(RECORDS TO USE)

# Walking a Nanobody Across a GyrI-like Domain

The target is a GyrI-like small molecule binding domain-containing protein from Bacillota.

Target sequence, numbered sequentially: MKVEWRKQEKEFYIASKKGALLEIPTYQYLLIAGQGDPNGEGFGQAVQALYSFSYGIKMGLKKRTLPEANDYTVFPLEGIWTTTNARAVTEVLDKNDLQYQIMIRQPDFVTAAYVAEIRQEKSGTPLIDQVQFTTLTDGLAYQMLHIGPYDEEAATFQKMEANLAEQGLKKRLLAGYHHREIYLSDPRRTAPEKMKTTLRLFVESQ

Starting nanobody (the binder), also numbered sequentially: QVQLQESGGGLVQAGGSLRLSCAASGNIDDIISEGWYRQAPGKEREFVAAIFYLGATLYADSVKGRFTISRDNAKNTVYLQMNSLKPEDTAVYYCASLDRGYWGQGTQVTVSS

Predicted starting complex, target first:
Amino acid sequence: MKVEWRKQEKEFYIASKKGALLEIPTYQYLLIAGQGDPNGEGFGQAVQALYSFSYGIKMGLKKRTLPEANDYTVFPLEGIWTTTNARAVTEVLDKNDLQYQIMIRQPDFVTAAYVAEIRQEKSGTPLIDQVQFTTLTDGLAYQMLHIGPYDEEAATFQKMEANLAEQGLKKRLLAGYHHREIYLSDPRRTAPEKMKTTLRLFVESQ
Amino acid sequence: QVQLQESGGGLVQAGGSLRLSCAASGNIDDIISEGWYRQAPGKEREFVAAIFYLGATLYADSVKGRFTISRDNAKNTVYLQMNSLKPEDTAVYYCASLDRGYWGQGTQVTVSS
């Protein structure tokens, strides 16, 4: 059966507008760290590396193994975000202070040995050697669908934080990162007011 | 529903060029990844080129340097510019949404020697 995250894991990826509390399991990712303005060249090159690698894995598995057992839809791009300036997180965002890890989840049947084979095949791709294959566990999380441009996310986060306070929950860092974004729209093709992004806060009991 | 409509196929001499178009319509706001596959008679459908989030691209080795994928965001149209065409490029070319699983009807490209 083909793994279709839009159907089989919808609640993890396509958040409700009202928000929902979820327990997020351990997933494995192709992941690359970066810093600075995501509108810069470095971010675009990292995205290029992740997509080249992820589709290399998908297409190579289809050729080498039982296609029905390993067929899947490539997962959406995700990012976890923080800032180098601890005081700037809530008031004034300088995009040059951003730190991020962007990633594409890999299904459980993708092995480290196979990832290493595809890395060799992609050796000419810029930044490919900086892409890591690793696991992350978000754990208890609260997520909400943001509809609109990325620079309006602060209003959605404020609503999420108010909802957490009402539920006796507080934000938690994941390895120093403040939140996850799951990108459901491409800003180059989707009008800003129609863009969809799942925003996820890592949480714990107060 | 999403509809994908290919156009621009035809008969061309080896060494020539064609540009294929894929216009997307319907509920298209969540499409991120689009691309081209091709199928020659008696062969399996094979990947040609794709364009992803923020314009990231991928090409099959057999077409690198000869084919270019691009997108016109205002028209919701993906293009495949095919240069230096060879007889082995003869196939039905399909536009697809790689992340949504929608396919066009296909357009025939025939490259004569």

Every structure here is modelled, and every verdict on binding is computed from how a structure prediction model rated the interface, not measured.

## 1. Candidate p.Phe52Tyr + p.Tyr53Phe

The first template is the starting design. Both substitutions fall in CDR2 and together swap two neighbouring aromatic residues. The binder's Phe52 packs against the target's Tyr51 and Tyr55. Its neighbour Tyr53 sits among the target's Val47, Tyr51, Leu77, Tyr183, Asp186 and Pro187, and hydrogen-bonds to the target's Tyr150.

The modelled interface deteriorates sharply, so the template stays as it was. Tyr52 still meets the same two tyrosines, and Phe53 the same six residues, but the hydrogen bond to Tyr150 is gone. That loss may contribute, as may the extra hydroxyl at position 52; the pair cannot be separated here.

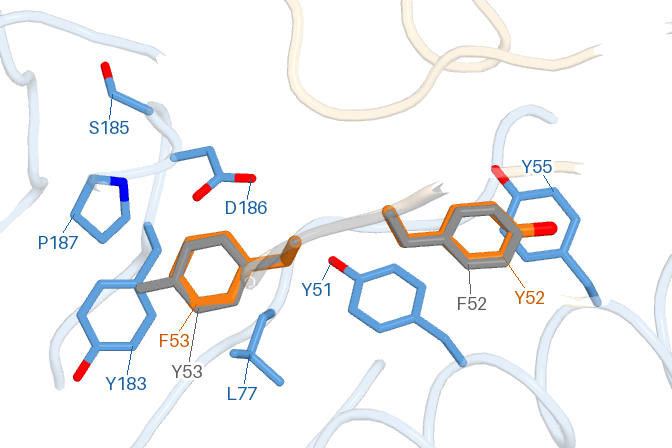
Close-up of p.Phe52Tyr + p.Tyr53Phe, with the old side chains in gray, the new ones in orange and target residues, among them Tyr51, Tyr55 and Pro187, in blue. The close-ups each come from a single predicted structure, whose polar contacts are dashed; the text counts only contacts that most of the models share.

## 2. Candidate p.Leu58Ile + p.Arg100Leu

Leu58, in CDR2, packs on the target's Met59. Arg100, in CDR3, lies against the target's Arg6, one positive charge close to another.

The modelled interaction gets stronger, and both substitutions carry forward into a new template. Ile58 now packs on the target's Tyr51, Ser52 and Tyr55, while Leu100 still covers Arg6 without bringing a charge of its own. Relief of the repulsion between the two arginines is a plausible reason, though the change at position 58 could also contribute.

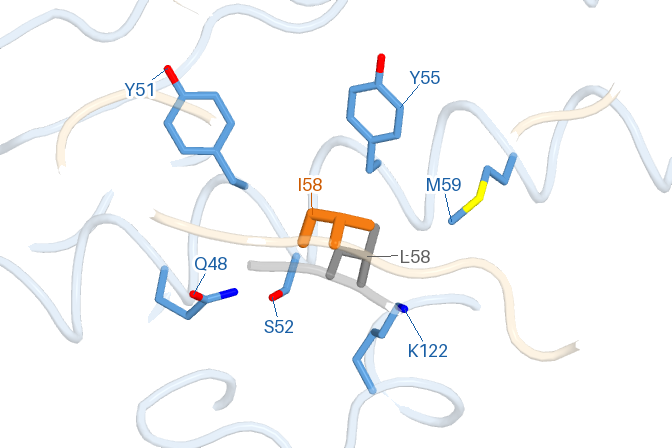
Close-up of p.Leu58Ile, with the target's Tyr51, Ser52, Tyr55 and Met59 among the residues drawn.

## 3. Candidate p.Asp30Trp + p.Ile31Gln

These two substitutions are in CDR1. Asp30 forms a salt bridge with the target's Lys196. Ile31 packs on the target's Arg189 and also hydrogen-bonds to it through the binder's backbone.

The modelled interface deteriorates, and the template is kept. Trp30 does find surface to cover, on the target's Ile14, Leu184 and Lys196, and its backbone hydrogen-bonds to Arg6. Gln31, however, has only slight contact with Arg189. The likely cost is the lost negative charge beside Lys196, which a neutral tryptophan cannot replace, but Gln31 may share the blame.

(End RECORDS TO USE)

WHAT YOU HAVE TO DO. In the entries above, find each line with the word "charge" and show it.

OUTPUT FOR THIS EXERCISE.
Leu58, in CDR2, packs on the target's Met59. Arg100, in CDR3, lies against the target's Arg6, one positive charge close to another.
The modelled interaction gets stronger, and both substitutions carry forward into a new template. Ile58 now packs on the target's Tyr51, Ser52 and Tyr55, while Leu100 still covers Arg6 without bringing a charge of its own. Relief of the repulsion between the two arginines is a plausible reason, though the change at position 58 could also contribute.
The modelled interface deteriorates, and the template is kept. Trp30 does find surface to cover, on the target's Ile14, Leu184 and Lys196, and its backbone hydrogen-bonds to Arg6. Gln31, however, has only slight contact with Arg189. The likely cost is the lost negative charge beside Lys196, which a neutral tryptophan cannot replace, but Gln31 may share the blame.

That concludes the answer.